→ RECORDS PROVIDED
• • •
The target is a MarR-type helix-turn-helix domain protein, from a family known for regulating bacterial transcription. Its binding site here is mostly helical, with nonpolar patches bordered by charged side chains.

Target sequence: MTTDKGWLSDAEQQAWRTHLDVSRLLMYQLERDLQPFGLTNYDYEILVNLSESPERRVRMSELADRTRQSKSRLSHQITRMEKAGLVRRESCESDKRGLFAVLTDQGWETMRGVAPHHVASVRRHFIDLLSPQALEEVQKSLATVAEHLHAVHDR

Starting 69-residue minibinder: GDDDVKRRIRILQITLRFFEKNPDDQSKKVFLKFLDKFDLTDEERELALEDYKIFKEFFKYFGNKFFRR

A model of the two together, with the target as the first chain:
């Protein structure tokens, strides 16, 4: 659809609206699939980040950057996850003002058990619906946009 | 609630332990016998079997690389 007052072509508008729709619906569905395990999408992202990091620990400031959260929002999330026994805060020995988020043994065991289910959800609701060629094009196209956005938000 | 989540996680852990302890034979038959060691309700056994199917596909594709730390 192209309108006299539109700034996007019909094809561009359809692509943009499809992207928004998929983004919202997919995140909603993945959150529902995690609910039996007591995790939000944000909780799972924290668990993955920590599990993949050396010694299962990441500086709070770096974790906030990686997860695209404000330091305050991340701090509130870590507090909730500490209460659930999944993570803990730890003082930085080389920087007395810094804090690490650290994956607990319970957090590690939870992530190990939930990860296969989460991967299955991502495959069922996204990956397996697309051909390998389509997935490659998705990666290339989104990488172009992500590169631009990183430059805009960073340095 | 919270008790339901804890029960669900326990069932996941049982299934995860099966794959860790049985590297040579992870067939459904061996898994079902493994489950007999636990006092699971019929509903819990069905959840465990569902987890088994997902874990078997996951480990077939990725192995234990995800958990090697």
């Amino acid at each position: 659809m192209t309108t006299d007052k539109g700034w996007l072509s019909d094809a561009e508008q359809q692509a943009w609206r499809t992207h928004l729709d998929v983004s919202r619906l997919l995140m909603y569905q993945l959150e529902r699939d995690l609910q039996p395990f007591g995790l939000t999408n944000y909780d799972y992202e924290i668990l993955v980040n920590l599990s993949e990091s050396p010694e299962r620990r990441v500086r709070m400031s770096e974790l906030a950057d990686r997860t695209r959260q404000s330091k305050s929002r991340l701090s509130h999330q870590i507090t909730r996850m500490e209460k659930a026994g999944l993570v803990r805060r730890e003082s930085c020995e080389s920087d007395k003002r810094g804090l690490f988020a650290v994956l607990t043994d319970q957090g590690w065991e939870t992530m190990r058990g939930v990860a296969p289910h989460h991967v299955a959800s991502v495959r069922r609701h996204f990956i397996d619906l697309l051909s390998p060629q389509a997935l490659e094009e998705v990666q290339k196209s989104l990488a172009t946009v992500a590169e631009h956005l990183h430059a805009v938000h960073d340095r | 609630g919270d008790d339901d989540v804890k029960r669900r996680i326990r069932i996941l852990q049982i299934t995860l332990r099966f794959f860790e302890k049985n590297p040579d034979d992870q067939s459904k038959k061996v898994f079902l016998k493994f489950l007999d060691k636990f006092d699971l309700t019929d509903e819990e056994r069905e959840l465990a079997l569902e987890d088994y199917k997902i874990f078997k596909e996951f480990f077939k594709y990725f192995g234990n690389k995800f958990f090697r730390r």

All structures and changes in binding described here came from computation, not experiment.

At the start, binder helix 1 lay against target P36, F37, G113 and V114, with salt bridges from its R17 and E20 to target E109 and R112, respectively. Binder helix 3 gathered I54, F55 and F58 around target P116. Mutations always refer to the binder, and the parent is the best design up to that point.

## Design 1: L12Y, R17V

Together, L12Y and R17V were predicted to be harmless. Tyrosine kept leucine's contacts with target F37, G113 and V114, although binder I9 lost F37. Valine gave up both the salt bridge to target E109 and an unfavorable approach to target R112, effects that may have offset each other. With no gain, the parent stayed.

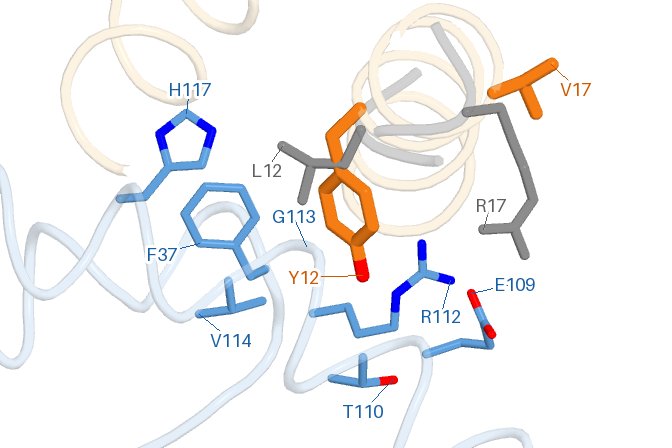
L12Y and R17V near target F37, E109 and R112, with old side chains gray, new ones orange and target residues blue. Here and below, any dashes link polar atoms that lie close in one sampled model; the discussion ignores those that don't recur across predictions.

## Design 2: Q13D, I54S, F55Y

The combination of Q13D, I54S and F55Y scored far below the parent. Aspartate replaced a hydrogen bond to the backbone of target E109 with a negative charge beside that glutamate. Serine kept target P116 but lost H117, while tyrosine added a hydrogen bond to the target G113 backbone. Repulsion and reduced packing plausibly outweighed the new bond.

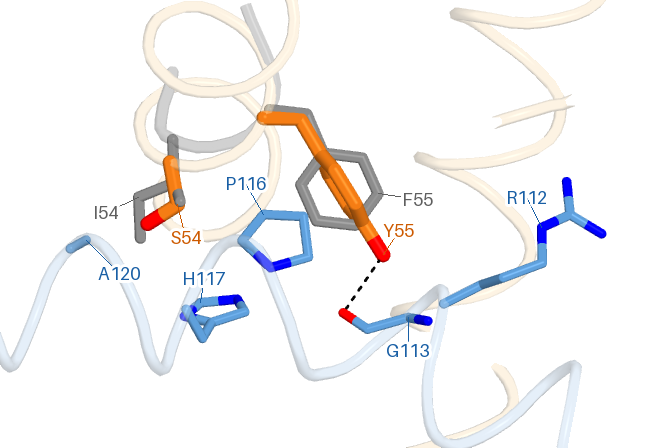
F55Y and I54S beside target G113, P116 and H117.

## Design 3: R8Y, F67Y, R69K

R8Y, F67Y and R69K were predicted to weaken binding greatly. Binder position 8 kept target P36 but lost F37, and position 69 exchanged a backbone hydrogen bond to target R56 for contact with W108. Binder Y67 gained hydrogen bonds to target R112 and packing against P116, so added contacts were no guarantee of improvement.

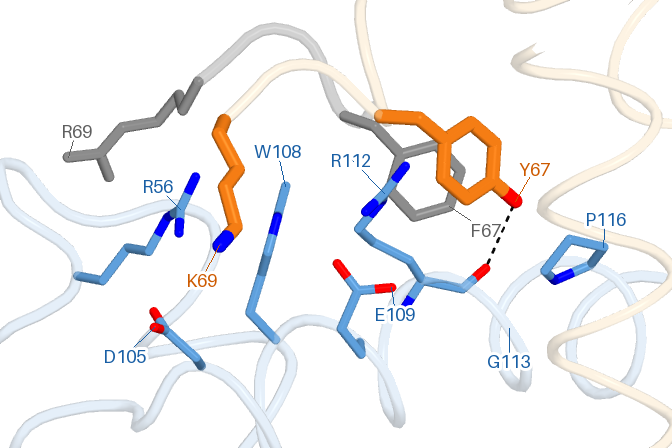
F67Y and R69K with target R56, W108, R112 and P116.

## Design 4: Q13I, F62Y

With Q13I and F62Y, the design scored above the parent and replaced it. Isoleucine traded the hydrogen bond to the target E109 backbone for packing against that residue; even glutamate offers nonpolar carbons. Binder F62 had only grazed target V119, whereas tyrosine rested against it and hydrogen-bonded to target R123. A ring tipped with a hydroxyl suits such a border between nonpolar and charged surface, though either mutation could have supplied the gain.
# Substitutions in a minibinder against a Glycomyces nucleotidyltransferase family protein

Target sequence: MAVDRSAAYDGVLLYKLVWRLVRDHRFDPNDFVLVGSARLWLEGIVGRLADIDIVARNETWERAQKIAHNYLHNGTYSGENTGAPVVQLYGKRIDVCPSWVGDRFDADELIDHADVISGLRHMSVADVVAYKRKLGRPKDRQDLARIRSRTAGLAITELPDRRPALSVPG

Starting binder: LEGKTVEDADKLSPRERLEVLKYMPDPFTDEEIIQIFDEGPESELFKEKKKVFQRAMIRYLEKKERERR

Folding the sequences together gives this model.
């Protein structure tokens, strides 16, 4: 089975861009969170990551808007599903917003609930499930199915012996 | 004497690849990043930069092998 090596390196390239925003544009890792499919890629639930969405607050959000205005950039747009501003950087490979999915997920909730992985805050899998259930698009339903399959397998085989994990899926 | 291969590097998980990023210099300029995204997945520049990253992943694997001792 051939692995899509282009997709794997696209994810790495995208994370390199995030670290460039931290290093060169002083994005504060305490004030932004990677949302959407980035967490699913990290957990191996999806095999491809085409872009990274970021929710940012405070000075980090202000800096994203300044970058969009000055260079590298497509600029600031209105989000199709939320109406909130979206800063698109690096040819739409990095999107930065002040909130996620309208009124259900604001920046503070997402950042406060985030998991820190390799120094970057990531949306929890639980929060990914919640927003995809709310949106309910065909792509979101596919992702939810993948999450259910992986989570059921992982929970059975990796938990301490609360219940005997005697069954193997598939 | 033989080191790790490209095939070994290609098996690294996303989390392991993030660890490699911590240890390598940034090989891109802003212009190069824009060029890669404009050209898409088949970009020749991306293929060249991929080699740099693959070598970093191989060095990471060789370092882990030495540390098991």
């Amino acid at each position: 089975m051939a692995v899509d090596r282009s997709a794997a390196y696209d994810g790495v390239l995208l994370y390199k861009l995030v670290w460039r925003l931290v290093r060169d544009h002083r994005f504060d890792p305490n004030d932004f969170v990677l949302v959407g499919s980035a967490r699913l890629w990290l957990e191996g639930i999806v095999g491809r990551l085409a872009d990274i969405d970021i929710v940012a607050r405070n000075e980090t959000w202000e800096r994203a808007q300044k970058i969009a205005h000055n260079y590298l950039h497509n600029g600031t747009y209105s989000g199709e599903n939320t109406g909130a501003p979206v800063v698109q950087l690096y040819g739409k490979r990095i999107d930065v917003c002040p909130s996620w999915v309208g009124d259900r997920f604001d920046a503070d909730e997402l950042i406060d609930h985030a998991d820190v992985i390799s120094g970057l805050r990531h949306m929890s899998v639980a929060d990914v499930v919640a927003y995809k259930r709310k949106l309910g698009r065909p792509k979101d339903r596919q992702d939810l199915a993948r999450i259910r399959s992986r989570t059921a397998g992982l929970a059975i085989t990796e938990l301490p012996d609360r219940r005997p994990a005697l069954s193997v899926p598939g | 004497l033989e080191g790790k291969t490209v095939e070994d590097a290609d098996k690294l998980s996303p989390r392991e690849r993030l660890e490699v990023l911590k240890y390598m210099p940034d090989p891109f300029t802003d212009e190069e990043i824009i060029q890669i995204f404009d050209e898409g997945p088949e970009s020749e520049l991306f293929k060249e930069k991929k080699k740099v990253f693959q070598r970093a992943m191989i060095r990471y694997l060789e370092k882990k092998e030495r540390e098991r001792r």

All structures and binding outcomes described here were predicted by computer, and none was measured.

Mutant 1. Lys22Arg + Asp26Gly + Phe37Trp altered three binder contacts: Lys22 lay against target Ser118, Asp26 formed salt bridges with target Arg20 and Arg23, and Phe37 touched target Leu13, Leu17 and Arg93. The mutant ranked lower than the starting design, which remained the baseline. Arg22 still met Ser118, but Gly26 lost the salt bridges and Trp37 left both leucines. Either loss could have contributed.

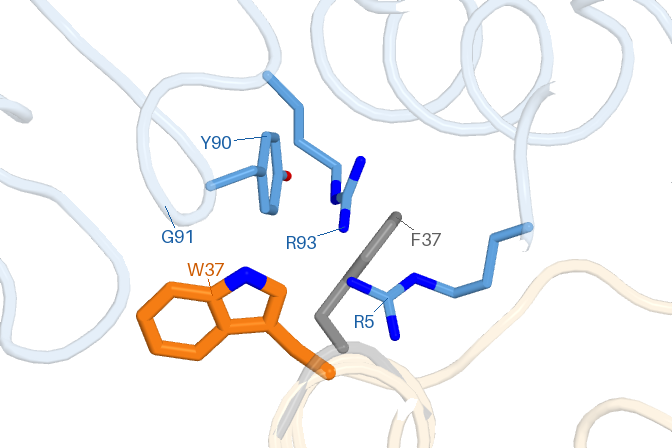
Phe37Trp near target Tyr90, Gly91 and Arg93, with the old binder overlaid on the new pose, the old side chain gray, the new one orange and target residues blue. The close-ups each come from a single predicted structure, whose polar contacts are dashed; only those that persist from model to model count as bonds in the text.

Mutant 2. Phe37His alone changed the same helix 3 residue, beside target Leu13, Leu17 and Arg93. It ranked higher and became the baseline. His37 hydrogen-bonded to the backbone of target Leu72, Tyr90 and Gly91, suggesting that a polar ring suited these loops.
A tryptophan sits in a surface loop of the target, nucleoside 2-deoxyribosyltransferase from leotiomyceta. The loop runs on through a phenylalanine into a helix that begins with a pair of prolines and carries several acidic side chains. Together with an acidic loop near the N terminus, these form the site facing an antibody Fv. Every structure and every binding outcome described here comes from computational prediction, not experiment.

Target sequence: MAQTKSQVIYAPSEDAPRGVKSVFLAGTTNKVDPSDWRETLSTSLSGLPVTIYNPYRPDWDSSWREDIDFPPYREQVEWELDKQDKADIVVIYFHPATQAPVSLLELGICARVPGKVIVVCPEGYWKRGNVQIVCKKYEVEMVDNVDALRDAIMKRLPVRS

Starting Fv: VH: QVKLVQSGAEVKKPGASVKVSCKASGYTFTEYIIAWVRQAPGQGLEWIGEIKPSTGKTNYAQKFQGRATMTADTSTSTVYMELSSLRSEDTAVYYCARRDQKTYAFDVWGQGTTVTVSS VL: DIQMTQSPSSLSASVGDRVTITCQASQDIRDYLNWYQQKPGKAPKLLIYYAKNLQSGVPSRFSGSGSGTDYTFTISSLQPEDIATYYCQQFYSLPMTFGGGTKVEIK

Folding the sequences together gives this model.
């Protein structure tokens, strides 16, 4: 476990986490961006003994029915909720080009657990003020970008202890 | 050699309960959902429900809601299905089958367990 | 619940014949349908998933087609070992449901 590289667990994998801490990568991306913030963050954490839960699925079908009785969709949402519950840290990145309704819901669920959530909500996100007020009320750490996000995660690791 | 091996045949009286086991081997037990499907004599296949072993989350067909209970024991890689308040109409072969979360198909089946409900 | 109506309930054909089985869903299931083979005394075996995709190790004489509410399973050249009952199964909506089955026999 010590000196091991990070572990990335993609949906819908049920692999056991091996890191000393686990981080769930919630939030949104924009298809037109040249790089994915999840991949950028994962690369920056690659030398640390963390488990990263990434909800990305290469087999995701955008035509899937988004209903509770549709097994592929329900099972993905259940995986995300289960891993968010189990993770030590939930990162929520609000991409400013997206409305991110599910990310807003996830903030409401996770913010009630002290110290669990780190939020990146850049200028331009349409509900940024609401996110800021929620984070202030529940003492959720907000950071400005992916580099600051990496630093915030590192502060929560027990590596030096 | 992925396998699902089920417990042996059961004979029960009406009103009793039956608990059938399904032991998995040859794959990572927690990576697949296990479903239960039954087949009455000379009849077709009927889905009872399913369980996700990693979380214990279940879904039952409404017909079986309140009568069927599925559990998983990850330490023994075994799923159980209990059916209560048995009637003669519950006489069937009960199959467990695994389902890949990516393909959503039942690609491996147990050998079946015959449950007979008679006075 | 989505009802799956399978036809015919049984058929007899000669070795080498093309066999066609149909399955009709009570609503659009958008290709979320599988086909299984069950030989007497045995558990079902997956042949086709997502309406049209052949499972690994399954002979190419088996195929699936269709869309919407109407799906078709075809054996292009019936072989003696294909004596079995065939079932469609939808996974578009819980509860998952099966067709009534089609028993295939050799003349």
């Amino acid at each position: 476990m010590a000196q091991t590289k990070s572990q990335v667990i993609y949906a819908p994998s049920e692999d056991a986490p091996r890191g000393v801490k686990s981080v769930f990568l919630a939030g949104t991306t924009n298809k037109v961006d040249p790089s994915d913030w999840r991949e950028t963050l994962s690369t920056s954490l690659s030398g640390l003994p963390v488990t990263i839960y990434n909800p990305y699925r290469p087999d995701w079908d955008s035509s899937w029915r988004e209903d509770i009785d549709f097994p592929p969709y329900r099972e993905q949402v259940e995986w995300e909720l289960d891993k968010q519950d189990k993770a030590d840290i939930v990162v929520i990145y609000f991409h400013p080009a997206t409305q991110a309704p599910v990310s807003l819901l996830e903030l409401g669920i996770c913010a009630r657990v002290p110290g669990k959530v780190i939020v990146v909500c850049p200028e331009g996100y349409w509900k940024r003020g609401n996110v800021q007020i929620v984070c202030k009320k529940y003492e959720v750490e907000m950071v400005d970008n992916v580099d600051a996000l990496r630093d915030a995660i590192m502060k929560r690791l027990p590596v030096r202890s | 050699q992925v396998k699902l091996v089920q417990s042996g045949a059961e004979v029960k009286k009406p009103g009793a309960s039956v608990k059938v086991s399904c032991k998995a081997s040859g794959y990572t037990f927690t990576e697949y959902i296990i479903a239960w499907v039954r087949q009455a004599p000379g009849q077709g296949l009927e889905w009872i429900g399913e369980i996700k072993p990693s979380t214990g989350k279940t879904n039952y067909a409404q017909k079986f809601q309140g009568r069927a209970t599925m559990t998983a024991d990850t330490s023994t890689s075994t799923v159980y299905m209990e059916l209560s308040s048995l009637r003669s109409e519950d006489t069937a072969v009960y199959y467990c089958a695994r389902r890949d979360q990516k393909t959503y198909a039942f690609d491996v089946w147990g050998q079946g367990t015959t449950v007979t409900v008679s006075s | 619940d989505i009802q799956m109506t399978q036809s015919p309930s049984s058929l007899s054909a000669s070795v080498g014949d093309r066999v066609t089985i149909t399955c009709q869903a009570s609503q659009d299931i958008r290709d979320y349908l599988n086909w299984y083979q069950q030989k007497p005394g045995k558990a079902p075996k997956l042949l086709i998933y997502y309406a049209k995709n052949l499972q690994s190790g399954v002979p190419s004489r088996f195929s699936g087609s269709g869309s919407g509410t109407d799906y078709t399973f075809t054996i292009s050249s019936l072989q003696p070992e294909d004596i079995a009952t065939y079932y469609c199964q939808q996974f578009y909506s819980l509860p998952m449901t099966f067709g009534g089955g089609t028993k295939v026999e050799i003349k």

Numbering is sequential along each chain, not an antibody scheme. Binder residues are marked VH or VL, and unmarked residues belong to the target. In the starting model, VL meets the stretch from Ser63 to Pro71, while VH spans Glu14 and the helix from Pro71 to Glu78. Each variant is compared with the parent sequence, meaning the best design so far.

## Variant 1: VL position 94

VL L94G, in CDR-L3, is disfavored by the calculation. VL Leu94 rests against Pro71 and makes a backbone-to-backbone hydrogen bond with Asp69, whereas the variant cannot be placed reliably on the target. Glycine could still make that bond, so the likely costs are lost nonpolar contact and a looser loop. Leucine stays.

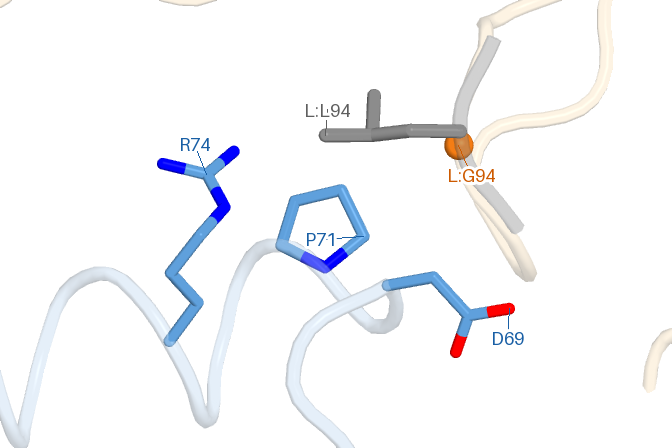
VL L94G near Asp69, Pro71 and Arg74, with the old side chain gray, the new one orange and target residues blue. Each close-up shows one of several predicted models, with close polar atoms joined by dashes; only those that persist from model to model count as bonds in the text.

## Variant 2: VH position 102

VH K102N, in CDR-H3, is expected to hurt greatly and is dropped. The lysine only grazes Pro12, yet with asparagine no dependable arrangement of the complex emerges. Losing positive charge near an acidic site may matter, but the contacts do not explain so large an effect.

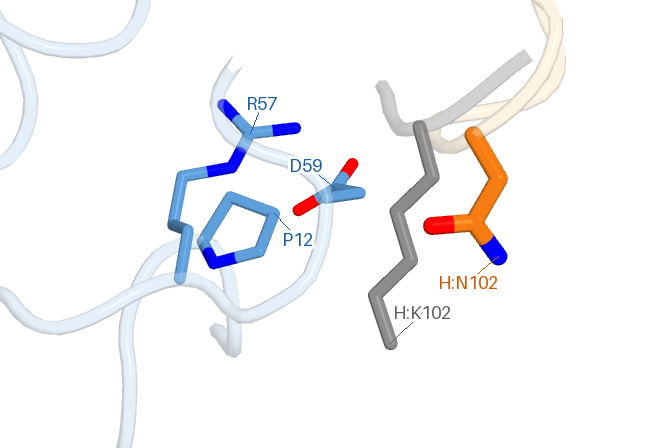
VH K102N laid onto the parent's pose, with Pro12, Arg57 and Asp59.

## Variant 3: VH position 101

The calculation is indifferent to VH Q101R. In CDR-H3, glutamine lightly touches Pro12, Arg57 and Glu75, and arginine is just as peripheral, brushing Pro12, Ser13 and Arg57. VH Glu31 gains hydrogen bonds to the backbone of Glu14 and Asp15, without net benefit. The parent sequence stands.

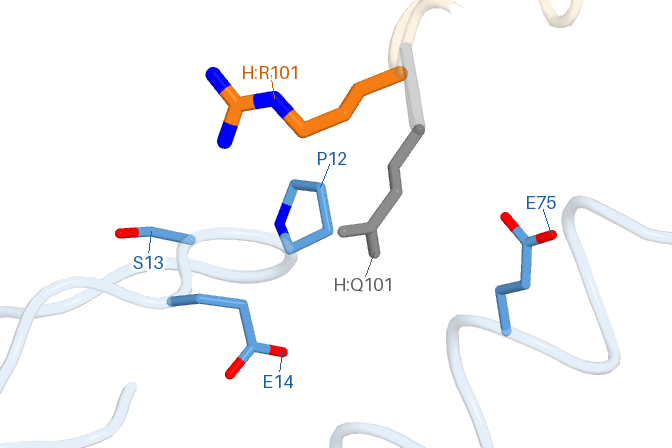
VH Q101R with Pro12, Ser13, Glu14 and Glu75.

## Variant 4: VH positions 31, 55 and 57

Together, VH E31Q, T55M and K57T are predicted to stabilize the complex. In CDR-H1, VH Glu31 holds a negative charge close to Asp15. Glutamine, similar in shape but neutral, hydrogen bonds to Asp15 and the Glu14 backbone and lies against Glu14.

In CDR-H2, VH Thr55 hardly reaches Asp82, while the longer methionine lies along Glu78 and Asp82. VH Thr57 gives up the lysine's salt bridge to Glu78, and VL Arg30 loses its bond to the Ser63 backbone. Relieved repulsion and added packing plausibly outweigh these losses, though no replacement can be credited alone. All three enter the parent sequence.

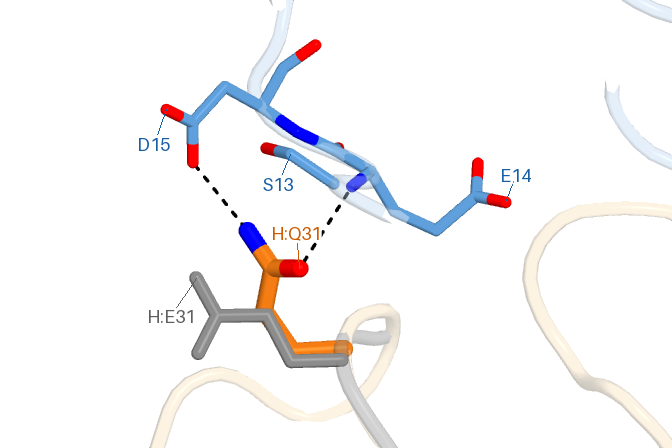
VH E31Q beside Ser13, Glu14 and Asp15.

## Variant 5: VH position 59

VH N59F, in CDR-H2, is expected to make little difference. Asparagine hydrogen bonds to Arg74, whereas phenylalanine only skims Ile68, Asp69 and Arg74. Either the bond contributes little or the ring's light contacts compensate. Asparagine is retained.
• • •
How many of the lines above contain "minibinder"? Give the number by itself.

2